• [EXERCISE REQUIREMENTS] Go line by line through the data and copy those with the word "acid".

┄┄┄┄┄┄┄┄┄┄

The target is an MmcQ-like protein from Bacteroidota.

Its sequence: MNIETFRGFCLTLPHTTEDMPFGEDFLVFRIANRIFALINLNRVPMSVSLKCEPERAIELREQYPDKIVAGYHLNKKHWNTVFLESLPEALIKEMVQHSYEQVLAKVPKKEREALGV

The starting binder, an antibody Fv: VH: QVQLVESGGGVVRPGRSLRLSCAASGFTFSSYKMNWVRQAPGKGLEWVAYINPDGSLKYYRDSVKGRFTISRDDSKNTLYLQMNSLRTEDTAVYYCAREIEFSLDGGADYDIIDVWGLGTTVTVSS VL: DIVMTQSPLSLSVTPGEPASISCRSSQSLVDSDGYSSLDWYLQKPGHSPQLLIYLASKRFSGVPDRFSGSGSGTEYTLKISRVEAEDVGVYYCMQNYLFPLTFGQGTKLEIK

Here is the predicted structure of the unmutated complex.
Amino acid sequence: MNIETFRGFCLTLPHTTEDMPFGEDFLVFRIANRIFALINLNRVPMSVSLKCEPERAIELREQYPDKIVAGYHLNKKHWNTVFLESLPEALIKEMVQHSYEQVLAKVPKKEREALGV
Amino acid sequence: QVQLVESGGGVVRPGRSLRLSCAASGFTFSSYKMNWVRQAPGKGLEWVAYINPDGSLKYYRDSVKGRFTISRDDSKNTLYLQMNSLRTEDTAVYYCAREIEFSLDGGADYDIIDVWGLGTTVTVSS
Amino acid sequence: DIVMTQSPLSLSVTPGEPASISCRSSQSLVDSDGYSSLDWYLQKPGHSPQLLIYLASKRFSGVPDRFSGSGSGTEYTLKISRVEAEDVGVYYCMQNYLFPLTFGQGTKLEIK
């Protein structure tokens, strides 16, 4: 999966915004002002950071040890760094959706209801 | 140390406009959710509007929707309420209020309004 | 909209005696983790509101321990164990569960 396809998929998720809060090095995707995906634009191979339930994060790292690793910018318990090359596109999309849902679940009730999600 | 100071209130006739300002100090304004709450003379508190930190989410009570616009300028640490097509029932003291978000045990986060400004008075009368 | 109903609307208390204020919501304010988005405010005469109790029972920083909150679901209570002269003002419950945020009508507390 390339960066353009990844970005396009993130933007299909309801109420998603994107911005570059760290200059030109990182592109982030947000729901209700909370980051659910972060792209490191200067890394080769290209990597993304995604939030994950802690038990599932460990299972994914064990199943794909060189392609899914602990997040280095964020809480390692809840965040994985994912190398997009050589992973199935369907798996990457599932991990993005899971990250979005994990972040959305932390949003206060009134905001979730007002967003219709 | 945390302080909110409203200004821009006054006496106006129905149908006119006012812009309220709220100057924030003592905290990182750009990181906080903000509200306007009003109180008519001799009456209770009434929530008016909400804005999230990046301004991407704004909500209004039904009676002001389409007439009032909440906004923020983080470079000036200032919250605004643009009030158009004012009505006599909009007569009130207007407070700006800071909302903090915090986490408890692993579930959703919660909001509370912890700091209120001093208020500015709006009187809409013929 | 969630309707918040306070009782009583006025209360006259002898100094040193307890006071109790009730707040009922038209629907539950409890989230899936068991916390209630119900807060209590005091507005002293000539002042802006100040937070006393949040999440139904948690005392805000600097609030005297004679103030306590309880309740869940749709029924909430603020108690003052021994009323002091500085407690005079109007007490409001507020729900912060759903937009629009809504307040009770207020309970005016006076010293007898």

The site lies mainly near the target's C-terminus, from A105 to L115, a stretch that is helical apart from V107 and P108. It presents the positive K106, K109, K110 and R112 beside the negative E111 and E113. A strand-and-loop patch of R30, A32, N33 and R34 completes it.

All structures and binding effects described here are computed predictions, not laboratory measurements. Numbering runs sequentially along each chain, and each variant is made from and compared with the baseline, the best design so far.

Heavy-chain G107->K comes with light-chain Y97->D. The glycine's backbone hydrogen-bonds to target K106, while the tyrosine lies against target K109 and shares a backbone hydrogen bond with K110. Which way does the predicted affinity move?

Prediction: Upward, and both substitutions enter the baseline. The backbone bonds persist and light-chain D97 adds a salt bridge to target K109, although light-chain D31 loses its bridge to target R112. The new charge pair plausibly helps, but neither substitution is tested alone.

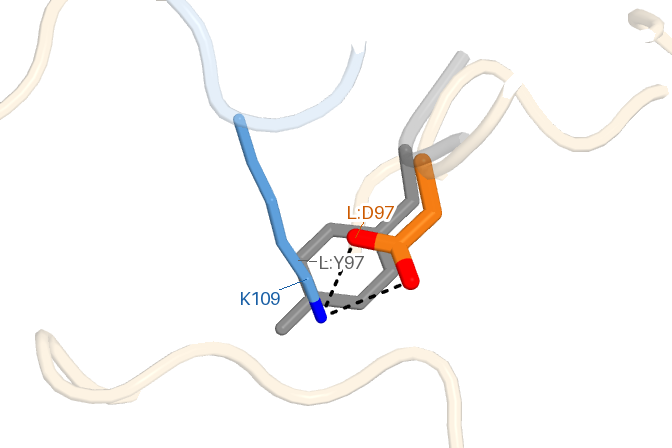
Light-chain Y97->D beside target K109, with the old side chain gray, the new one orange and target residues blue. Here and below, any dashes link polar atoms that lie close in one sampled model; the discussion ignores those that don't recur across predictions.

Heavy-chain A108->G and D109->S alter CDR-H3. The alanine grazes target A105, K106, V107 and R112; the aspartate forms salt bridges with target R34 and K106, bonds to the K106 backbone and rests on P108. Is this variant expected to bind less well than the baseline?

┄┄┄┄┄┄┄┄┄┄

• [TASK ANSWER]
Amino acid sequence: MNIETFRGFCLTLPHTTEDMPFGEDFLVFRIANRIFALINLNRVPMSVSLKCEPERAIELREQYPDKIVAGYHLNKKHWNTVFLESLPEALIKEMVQHSYEQVLAKVPKKEREALGV
Amino acid sequence: QVQLVESGGGVVRPGRSLRLSCAASGFTFSSYKMNWVRQAPGKGLEWVAYINPDGSLKYYRDSVKGRFTISRDDSKNTLYLQMNSLRTEDTAVYYCAREIEFSLDGGADYDIIDVWGLGTTVTVSS
Amino acid sequence: DIVMTQSPLSLSVTPGEPASISCRSSQSLVDSDGYSSLDWYLQKPGHSPQLLIYLASKRFSGVPDRFSGSGSGTEYTLKISRVEAEDVGVYYCMQNYLFPLTFGQGTKLEIK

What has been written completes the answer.